The month of May produced another disappointing jobs report from the Bureau of Labor Statistics. Nonfarm payrolls increased by 559,000 which was 91,000 below expectations. The unemployment rate fell by 0.3% to 5.8%; economists expected 5.9% for May.
The number of unemployed fell by 496,000 to 9.3 million and the number of permanent job losers in May was 1.9 million higher than Feb. 2020.
The Labor Force Participation Rate (LFPR) was little changed at 61.6%, 1.7% lower than Feb. 2020. The employment-population ratio was 58.0%, 3.1% lower than Feb. 2020. Persons employed part time for economic reasons was unchanged at 5.3 million, 873,000 higher than Feb. 2020. Persons not in the labor force who want a job but were not actively looking was unchanged at 6.6 million, 1.6 million more than Feb. 2020. These figures did not improve anywhere near expectations. Since the LFPR increased only 0.1%, the unemployment rate declined 0.1% more than expected despite total employment missing expectations.
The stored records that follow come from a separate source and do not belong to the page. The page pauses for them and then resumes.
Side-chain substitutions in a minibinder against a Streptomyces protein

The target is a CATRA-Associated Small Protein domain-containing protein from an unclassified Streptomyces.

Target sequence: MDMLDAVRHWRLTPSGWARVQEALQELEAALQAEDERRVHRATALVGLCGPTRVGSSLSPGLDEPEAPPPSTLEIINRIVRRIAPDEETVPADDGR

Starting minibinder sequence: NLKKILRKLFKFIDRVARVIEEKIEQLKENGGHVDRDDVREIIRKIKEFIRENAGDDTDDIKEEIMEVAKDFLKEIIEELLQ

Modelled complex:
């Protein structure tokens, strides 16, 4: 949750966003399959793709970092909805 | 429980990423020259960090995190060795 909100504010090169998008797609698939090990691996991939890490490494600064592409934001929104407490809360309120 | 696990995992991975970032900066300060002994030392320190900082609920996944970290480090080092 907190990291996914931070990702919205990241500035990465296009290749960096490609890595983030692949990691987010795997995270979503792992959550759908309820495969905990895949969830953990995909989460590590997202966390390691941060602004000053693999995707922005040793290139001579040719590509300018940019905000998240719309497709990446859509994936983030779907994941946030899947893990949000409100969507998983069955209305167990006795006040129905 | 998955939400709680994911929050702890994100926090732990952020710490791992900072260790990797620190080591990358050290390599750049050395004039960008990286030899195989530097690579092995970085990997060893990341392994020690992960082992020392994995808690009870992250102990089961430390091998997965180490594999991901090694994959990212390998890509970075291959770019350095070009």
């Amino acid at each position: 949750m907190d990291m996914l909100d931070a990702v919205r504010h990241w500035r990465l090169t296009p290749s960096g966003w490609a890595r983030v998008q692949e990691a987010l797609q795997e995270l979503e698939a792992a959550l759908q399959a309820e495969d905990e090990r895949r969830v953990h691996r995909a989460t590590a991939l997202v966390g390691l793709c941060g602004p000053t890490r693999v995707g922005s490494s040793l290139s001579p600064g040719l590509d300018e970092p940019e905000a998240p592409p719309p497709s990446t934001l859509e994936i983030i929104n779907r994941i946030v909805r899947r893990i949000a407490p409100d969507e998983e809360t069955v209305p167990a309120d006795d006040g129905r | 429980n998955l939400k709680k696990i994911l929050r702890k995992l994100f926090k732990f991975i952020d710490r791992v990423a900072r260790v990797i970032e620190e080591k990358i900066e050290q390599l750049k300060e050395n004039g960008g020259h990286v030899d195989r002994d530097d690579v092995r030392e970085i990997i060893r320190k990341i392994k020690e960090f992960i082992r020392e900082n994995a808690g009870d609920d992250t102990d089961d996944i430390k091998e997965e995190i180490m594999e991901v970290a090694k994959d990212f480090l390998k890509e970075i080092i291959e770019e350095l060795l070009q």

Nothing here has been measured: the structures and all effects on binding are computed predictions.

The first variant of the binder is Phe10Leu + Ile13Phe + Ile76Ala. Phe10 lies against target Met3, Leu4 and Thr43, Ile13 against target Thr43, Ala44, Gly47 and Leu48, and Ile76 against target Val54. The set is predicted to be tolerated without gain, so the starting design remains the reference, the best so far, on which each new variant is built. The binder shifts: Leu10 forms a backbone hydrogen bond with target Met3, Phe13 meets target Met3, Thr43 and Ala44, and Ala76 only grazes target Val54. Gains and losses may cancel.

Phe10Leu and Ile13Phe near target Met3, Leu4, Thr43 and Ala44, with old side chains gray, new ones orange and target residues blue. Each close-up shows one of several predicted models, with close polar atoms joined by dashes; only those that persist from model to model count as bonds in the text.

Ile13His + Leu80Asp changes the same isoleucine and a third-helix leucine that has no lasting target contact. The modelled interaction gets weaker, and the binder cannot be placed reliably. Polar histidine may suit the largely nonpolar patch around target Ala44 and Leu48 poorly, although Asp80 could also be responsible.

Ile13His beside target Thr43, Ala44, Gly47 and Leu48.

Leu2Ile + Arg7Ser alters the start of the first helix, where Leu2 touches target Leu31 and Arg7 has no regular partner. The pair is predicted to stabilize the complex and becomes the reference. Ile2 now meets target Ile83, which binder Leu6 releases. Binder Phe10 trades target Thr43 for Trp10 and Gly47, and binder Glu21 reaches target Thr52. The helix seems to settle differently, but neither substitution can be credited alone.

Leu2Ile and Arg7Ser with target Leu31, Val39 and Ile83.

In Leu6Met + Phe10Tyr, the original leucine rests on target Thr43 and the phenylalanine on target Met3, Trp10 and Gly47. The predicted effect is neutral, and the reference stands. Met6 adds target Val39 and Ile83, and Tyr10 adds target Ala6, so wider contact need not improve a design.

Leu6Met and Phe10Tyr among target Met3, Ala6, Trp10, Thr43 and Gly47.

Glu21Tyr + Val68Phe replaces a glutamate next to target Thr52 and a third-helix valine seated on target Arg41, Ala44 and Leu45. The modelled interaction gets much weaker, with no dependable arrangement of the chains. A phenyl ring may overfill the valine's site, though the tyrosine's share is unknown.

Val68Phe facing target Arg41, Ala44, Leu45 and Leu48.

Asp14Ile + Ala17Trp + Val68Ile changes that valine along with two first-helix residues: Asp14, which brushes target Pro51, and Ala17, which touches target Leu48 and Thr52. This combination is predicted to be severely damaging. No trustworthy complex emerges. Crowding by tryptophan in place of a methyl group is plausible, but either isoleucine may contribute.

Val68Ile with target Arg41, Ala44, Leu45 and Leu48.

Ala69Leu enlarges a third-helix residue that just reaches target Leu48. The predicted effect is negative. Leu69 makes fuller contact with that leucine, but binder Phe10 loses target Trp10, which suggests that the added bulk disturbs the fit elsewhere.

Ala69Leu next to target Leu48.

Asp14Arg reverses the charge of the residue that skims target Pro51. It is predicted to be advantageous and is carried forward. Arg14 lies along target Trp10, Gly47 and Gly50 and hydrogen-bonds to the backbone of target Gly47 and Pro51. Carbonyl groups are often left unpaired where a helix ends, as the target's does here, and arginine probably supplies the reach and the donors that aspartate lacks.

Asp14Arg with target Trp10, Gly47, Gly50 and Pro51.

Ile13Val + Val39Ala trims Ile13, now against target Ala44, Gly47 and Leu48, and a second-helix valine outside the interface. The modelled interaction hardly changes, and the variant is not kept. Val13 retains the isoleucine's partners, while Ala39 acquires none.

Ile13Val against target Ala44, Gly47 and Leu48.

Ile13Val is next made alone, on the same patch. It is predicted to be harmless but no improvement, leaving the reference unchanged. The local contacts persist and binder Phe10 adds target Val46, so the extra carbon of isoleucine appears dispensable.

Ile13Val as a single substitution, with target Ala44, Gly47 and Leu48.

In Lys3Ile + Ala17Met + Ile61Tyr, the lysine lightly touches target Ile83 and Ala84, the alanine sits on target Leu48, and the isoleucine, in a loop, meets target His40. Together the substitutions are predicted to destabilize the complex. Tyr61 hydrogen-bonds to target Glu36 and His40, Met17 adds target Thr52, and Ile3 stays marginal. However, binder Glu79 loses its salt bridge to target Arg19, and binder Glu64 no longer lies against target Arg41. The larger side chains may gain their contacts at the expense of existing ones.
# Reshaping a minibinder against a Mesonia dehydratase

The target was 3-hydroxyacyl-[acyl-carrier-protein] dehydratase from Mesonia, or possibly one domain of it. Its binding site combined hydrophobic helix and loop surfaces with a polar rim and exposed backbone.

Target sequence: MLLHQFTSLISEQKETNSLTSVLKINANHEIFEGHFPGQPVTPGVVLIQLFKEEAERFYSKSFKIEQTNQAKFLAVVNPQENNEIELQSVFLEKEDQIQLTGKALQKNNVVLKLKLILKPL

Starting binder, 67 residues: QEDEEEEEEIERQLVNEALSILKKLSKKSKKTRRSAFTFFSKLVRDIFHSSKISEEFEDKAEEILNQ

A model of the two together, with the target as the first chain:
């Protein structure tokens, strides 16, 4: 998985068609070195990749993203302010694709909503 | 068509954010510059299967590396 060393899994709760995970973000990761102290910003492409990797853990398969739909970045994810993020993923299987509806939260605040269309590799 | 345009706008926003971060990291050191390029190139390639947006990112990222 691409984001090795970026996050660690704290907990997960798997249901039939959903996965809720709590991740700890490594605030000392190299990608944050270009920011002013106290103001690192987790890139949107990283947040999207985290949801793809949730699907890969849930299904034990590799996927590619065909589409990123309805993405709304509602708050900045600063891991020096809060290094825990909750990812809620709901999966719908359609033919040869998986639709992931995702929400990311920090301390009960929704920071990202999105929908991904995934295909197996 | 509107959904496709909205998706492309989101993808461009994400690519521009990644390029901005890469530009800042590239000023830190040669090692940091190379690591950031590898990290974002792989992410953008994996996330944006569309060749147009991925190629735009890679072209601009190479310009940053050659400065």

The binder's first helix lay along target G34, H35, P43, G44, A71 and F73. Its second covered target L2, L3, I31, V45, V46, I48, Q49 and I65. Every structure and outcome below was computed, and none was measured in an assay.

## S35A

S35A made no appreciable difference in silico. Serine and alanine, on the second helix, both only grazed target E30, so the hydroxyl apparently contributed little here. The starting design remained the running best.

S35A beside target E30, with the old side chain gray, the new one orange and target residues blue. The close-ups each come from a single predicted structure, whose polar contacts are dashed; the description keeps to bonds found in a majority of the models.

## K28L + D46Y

Nonfarm payroll is still down 7.6 million or 5.0% over the last 15 months from pre-pandemic levels in Feb. 2020.
Private sector jobs increased 492,000 with service sector jobs accounting for 99.4% (489,000) of all private jobs added.
Leisure and hospitality increased 292,000 with almost two-thirds in food services and drinking places; leisure and hospitality still down 2.5 million, or 15.0% from Feb. 2020.
Manufacturing increased 23,000 after being down 38,000 in April, a two-month net loss of 15,000. Employment in manufacturing is down 509,000 from Feb. 2020.
Transportation and warehousing added 23,000, down 100,000 from Feb. 2020.
Construction fell 20,000 and is 225,000 lower than Feb. 2020.
Government grew 67,000, which was 12.0% of the total nonfarm increase.
Oil and gas extraction was little changed, falling 1,200.
Earnings, Revisions, Miscellaneous:
Average hourly earnings rose 15 cents to $30.33, (2.0% Y-o-Y increase) following an increase of 21 cents in April; average workweek was 34.9 hours for third month in a row.
March was revised up 15,000 while April was revised up 12,000, nowhere near expectations. This confirms that April’s substantial disappointment was not merely a fluke but demonstrated the structural problems government has created in the labor market.
Prime-Age (25-54) Employment increased only 220,000 and the unemployment rate fell 0.3%.
New entrants to the job market who were unemployed fell 100,000.
All six measures of unemployment fell by roughly the same amount, between 0.2% and 0.4%.
The 10-year Treasury yield fell 1.2 basis points immediately following the report, indicating investors do not see the report as inflationary.
May’s job report was a disappointment. Unemployment “bonuses” are keeping people out of the work force and slowing the recovery. While the labor market is improving, the rate of improvement has slowed considerably.
- The 25 states with unemployment bonuses should end the program as Texas has announced.
- Reduce regulatory barriers and employment taxes to facilitate hiring.